As always, feel free to present it, just don’t expect me to believe you as long as it seems you are just trying to make is look as if megalodon’s teeth somehow combined all the strengths and none of the weaknesses of various dental morphologies without even bothering with real, quantifiable evidence.
–––References/Further reading:Abler, William L. (1992): The serrated teeth of tyrannosaurid dinosaurs, and biting structures in other animals. Paleobiology, 18 (2), pp. 161-183.
Bakker, Robert T. (1998): Brontosaur killers: Late Jurassic allosaurids as sabre-tooth cat analogues. Gaia, 15 pp. 145-158.

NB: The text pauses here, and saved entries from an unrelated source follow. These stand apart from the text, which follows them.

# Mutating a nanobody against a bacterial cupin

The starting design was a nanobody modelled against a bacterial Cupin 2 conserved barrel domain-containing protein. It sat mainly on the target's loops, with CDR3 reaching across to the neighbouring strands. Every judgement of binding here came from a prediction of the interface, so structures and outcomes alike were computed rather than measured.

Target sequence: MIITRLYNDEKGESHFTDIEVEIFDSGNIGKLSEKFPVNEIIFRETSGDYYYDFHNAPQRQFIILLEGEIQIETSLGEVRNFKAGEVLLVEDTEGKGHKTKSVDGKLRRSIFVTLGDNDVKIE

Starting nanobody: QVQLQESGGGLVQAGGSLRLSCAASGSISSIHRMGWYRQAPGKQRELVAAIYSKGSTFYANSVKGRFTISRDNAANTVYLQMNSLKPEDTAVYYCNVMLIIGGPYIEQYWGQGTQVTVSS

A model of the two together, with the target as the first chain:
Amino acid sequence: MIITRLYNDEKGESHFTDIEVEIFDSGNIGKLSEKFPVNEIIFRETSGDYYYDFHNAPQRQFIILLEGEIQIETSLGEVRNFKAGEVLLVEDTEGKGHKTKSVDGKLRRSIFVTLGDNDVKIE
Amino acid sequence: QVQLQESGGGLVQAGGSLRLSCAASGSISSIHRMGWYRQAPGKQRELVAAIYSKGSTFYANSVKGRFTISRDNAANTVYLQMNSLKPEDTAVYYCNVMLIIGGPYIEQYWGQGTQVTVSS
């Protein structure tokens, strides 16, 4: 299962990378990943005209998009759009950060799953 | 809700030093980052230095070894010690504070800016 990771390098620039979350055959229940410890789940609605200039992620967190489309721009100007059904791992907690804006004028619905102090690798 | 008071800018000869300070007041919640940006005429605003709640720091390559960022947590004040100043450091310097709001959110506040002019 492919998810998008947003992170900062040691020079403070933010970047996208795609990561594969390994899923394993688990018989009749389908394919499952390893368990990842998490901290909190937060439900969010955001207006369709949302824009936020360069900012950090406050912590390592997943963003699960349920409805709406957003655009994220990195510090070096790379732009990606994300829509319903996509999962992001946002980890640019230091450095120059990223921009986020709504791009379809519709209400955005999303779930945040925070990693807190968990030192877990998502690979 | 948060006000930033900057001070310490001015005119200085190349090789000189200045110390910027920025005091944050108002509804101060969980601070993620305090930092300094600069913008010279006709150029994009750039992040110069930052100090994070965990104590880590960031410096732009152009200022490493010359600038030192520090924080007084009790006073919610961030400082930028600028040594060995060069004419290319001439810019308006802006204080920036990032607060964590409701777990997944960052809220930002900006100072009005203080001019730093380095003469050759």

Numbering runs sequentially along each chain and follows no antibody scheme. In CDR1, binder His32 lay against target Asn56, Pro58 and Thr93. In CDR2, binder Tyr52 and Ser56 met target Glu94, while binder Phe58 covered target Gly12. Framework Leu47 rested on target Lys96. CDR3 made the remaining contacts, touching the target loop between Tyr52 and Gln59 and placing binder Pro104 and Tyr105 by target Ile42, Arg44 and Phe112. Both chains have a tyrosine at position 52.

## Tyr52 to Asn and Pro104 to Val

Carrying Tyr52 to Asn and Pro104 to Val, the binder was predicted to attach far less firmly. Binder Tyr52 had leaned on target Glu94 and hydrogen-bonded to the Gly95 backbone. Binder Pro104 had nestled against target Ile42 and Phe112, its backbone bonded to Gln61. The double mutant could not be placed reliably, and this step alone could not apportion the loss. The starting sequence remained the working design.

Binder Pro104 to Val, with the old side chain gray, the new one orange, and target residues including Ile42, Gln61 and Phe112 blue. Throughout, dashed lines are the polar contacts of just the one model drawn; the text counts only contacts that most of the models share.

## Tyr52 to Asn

Barret, Paul M.; Rayfield, Emily J. (2006): Ecological and evolutionary implications of dinosaur feeding behaviour. TRENDS in Ecology and Evolution, 21 (4), pp. 217-224.
Bendix-Almgreen, Svend E. (1983): Carcharodon megalodon from the Upper Miocene of Denmark, with comments on elasmobranch tooth enameloid: coronoïn. Bulletin of the geological Society of Denmark, 32 pp. 1-32.
Canale, Juan I.; Novas, Fernando E.; Pol, Diego (2015): Osteology and phylogenetic relationships of Tyrannotitan chubutensis Novas, de Valais, Vickers-Rich and Rich, 2005 (Theropoda: Carcharodontosauridae) from the Lower Cretaceous of Patagonia, Argentina. Historical Biology: An International Journal of Paleobiology, 27 (1), pp. 1-32.
Happ, John (2008): An Analysis of Predator-Prey Behaviour in a Head-to-Head Encouter between Tyrannosaurus rex and Triceratops. In: Larson, Peter; Carpenter, Kenneth: Tyrannosaurus rex the Tyrant King. Bloomington, pp. 355-368.
Smith, Joshua B.; Vann, David R.; Dodson, Peter (2005): Dental Morphology and Variation in Theropod Dinosaurs: Implications for the Taxonomic Identification of Isolated Teeth. The Anatomical Record, 285 (A), pp. 699-736.
(Enough citations for you? Granted, they’re not citations for what you asked for, but if all you ever ask for is for me to bring proof for something I never claimed, you’ll have to wait a long time until you get it.)